Aim of the task
Across all the records below, how many lines contain "polar"? Respond with only the number.

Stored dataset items
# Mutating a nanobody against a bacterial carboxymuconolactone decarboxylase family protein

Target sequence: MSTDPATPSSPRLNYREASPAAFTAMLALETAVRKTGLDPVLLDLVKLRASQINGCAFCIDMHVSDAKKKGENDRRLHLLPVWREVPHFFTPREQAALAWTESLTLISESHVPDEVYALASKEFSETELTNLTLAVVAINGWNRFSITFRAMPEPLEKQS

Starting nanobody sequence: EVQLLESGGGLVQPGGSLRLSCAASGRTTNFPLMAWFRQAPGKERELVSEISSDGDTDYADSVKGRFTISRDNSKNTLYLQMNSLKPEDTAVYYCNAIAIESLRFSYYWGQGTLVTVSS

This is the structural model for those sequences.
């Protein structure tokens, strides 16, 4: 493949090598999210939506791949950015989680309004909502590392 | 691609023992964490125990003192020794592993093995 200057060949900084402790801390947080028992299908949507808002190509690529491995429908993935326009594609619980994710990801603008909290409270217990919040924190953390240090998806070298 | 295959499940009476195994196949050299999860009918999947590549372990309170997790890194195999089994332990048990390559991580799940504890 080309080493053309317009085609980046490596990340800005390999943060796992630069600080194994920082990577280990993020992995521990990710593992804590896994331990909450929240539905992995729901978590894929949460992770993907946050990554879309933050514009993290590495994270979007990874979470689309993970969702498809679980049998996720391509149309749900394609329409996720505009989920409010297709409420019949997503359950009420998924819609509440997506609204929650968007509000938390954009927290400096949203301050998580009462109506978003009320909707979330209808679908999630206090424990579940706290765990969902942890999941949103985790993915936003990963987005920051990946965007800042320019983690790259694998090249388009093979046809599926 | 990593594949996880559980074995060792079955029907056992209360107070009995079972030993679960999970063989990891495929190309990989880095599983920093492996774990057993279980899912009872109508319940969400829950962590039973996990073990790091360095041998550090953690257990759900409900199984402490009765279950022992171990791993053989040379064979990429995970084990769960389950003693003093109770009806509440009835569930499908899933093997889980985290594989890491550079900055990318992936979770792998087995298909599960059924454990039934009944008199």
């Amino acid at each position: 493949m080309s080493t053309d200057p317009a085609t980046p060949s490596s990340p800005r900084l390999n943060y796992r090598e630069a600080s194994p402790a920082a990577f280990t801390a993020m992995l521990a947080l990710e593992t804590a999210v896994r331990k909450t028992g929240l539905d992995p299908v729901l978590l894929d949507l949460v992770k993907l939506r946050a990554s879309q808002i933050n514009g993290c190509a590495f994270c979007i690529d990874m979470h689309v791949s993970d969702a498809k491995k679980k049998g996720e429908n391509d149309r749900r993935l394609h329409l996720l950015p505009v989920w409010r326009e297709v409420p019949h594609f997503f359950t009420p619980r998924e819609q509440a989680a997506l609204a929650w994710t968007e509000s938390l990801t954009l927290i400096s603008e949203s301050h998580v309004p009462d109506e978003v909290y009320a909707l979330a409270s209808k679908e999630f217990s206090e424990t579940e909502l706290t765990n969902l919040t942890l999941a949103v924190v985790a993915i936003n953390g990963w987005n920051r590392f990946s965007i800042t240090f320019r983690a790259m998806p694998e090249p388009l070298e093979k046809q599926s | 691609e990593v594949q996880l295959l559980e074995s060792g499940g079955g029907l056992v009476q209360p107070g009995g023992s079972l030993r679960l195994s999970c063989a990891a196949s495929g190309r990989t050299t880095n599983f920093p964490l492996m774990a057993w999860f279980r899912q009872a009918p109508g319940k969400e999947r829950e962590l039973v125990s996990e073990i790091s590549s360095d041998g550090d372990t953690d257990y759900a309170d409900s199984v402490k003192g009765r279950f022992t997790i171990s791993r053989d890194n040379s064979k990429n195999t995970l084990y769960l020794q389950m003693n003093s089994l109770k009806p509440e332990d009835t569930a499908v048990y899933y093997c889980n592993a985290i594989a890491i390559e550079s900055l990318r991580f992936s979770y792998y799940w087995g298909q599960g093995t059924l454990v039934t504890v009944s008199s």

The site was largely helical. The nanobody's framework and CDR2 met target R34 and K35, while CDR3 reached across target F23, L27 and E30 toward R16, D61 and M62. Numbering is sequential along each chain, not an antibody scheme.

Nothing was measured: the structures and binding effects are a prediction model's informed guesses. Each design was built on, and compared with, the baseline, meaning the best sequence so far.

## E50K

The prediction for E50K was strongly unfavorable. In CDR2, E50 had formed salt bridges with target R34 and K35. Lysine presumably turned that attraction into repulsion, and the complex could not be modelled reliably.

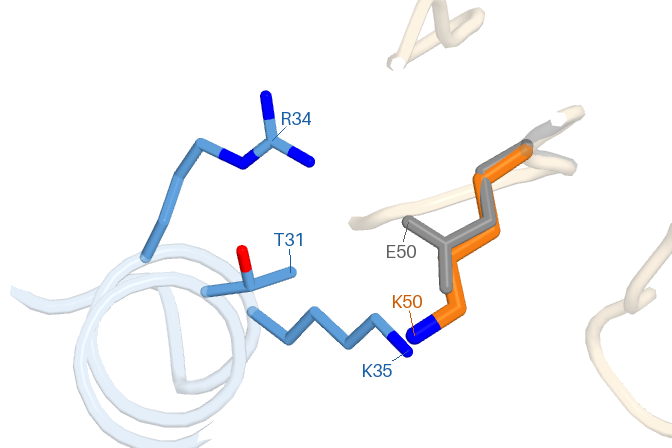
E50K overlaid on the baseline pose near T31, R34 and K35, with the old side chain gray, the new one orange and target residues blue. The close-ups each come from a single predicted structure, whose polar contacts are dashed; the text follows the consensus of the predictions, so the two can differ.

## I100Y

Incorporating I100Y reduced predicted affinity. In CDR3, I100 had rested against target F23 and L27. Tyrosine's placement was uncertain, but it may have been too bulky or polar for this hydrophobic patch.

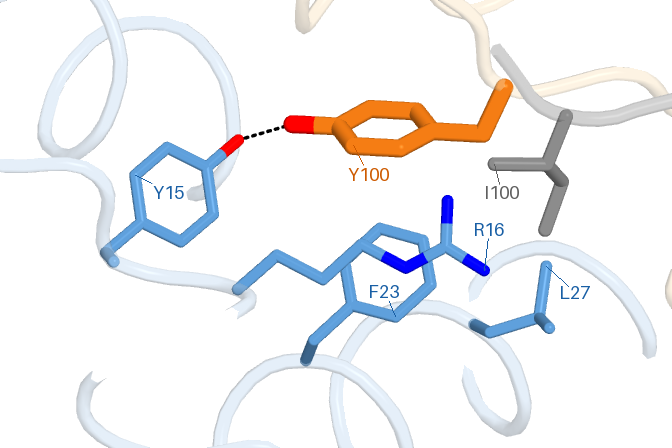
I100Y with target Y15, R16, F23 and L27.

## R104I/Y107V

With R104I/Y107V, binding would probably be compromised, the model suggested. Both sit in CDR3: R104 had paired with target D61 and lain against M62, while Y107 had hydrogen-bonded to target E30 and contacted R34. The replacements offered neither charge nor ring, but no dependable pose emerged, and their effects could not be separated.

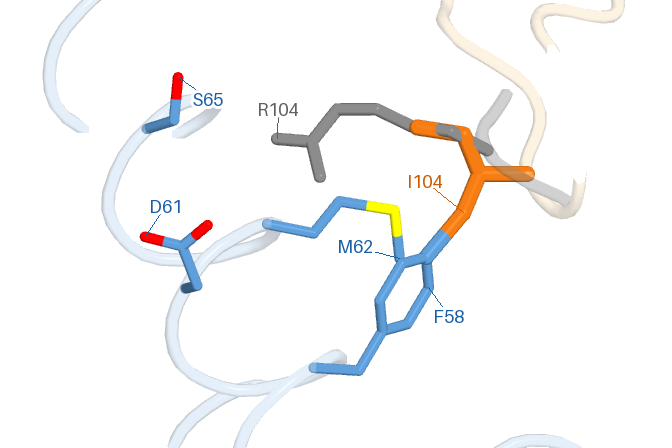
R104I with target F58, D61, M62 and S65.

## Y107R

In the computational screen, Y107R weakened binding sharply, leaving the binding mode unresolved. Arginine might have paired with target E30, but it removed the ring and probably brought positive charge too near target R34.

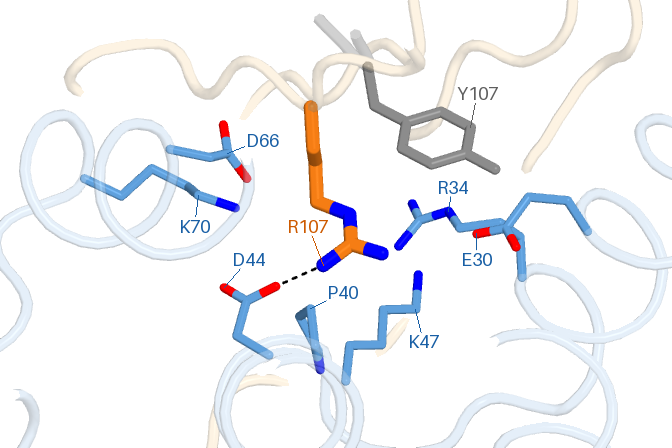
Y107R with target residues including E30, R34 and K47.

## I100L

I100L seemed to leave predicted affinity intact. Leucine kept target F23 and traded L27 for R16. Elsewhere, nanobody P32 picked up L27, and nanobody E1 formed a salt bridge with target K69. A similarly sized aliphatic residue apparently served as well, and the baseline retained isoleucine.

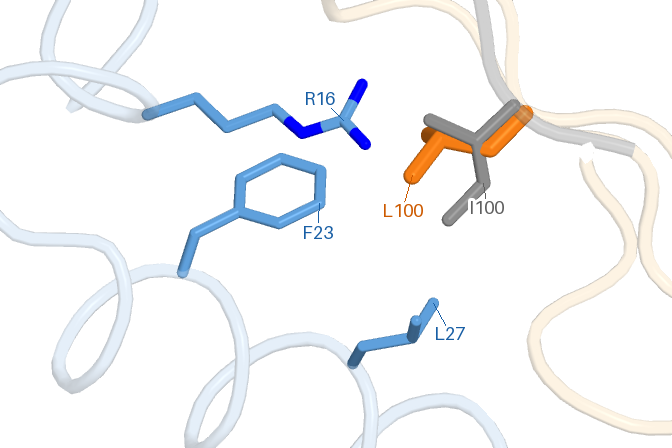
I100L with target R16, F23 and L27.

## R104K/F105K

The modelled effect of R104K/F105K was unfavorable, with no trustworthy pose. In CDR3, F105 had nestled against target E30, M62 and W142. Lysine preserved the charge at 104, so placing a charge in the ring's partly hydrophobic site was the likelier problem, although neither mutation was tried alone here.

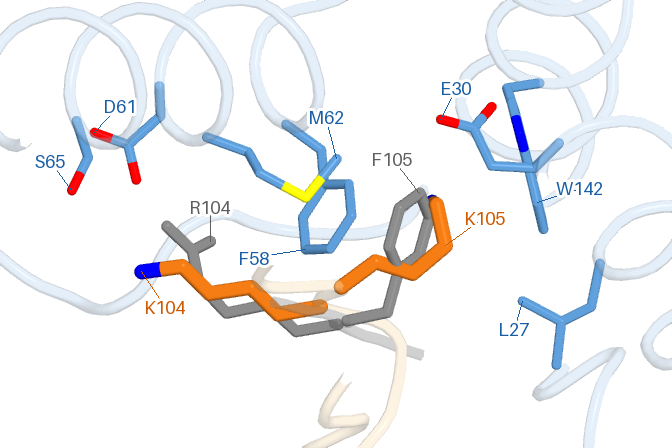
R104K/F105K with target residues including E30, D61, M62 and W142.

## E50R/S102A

Exercise output
2